[Opening DATA SUPPLIED section]

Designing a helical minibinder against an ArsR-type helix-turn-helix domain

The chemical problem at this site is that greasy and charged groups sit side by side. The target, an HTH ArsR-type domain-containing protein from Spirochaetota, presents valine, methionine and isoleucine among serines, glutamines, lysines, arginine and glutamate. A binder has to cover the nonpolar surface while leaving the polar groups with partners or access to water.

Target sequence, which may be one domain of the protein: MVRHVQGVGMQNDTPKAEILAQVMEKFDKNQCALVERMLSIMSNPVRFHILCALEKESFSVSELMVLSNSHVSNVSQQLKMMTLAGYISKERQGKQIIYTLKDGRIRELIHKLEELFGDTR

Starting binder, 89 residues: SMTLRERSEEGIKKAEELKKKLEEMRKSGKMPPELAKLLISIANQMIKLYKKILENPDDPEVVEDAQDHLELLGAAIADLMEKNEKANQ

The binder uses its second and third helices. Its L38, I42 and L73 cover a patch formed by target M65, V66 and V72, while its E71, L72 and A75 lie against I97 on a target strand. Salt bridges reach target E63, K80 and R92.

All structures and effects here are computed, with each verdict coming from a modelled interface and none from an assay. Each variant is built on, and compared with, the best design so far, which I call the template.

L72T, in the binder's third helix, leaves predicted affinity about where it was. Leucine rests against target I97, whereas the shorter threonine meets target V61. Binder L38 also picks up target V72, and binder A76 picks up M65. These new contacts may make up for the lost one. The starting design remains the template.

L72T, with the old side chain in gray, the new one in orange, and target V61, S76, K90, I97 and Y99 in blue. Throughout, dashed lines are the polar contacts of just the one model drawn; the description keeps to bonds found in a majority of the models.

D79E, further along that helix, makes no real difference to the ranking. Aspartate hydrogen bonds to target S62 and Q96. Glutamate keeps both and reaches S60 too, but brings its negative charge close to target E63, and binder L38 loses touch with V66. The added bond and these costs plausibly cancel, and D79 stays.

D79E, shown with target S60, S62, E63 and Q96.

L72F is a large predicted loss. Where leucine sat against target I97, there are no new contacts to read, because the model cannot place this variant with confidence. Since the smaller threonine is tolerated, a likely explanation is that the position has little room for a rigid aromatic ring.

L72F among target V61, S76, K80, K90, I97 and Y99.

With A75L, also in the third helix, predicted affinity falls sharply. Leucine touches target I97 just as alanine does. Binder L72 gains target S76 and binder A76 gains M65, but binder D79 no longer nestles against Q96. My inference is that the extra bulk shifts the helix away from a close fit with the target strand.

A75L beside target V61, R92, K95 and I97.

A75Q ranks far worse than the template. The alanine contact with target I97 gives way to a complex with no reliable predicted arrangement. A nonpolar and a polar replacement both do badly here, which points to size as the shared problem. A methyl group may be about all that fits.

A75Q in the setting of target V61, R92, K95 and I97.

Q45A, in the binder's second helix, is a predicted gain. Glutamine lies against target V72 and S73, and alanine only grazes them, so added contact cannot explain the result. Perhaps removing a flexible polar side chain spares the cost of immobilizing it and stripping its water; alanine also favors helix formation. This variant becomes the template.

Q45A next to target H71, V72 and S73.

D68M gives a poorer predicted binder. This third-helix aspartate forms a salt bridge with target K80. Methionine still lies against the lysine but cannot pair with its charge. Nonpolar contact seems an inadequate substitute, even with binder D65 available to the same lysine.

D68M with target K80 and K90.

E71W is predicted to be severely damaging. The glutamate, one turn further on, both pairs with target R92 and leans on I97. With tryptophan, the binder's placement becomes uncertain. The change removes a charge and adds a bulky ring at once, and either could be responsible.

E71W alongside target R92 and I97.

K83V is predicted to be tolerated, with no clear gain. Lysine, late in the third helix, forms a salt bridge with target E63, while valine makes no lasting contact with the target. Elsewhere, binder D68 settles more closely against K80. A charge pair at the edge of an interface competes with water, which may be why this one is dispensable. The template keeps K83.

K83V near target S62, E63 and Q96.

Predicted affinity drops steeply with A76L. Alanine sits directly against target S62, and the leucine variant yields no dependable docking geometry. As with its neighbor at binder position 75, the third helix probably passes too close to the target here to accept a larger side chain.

[Closing DATA SUPPLIED section]

WHAT NEEDS TO BE DONE: The answer is the full data, repeated exactly as shown.

RESPONSE TO THE EXERCISE:
Designing a helical minibinder against an ArsR-type helix-turn-helix domain

The chemical problem at this site is that greasy and charged groups sit side by side. The target, an HTH ArsR-type domain-containing protein from Spirochaetota, presents valine, methionine and isoleucine among serines, glutamines, lysines, arginine and glutamate. A binder has to cover the nonpolar surface while leaving the polar groups with partners or access to water.

Target sequence, which may be one domain of the protein: MVRHVQGVGMQNDTPKAEILAQVMEKFDKNQCALVERMLSIMSNPVRFHILCALEKESFSVSELMVLSNSHVSNVSQQLKMMTLAGYISKERQGKQIIYTLKDGRIRELIHKLEELFGDTR

Starting binder, 89 residues: SMTLRERSEEGIKKAEELKKKLEEMRKSGKMPPELAKLLISIANQMIKLYKKILENPDDPEVVEDAQDHLELLGAAIADLMEKNEKANQ

The binder uses its second and third helices. Its L38, I42 and L73 cover a patch formed by target M65, V66 and V72, while its E71, L72 and A75 lie against I97 on a target strand. Salt bridges reach target E63, K80 and R92.

All structures and effects here are computed, with each verdict coming from a modelled interface and none from an assay. Each variant is built on, and compared with, the best design so far, which I call the template.

L72T, in the binder's third helix, leaves predicted affinity about where it was. Leucine rests against target I97, whereas the shorter threonine meets target V61. Binder L38 also picks up target V72, and binder A76 picks up M65. These new contacts may make up for the lost one. The starting design remains the template.

L72T, with the old side chain in gray, the new one in orange, and target V61, S76, K90, I97 and Y99 in blue. Throughout, dashed lines are the polar contacts of just the one model drawn; the description keeps to bonds found in a majority of the models.

D79E, further along that helix, makes no real difference to the ranking. Aspartate hydrogen bonds to target S62 and Q96. Glutamate keeps both and reaches S60 too, but brings its negative charge close to target E63, and binder L38 loses touch with V66. The added bond and these costs plausibly cancel, and D79 stays.

D79E, shown with target S60, S62, E63 and Q96.

L72F is a large predicted loss. Where leucine sat against target I97, there are no new contacts to read, because the model cannot place this variant with confidence. Since the smaller threonine is tolerated, a likely explanation is that the position has little room for a rigid aromatic ring.

L72F among target V61, S76, K80, K90, I97 and Y99.

With A75L, also in the third helix, predicted affinity falls sharply. Leucine touches target I97 just as alanine does. Binder L72 gains target S76 and binder A76 gains M65, but binder D79 no longer nestles against Q96. My inference is that the extra bulk shifts the helix away from a close fit with the target strand.

A75L beside target V61, R92, K95 and I97.

A75Q ranks far worse than the template. The alanine contact with target I97 gives way to a complex with no reliable predicted arrangement. A nonpolar and a polar replacement both do badly here, which points to size as the shared problem. A methyl group may be about all that fits.

A75Q in the setting of target V61, R92, K95 and I97.

Q45A, in the binder's second helix, is a predicted gain. Glutamine lies against target V72 and S73, and alanine only grazes them, so added contact cannot explain the result. Perhaps removing a flexible polar side chain spares the cost of immobilizing it and stripping its water; alanine also favors helix formation. This variant becomes the template.

Q45A next to target H71, V72 and S73.

D68M gives a poorer predicted binder. This third-helix aspartate forms a salt bridge with target K80. Methionine still lies against the lysine but cannot pair with its charge. Nonpolar contact seems an inadequate substitute, even with binder D65 available to the same lysine.

D68M with target K80 and K90.

E71W is predicted to be severely damaging. The glutamate, one turn further on, both pairs with target R92 and leans on I97. With tryptophan, the binder's placement becomes uncertain. The change removes a charge and adds a bulky ring at once, and either could be responsible.

E71W alongside target R92 and I97.

K83V is predicted to be tolerated, with no clear gain. Lysine, late in the third helix, forms a salt bridge with target E63, while valine makes no lasting contact with the target. Elsewhere, binder D68 settles more closely against K80. A charge pair at the edge of an interface competes with water, which may be why this one is dispensable. The template keeps K83.

K83V near target S62, E63 and Q96.

Predicted affinity drops steeply with A76L. Alanine sits directly against target S62, and the leucine variant yields no dependable docking geometry. As with its neighbor at binder position 75, the third helix probably passes too close to the target here to accept a larger side chain.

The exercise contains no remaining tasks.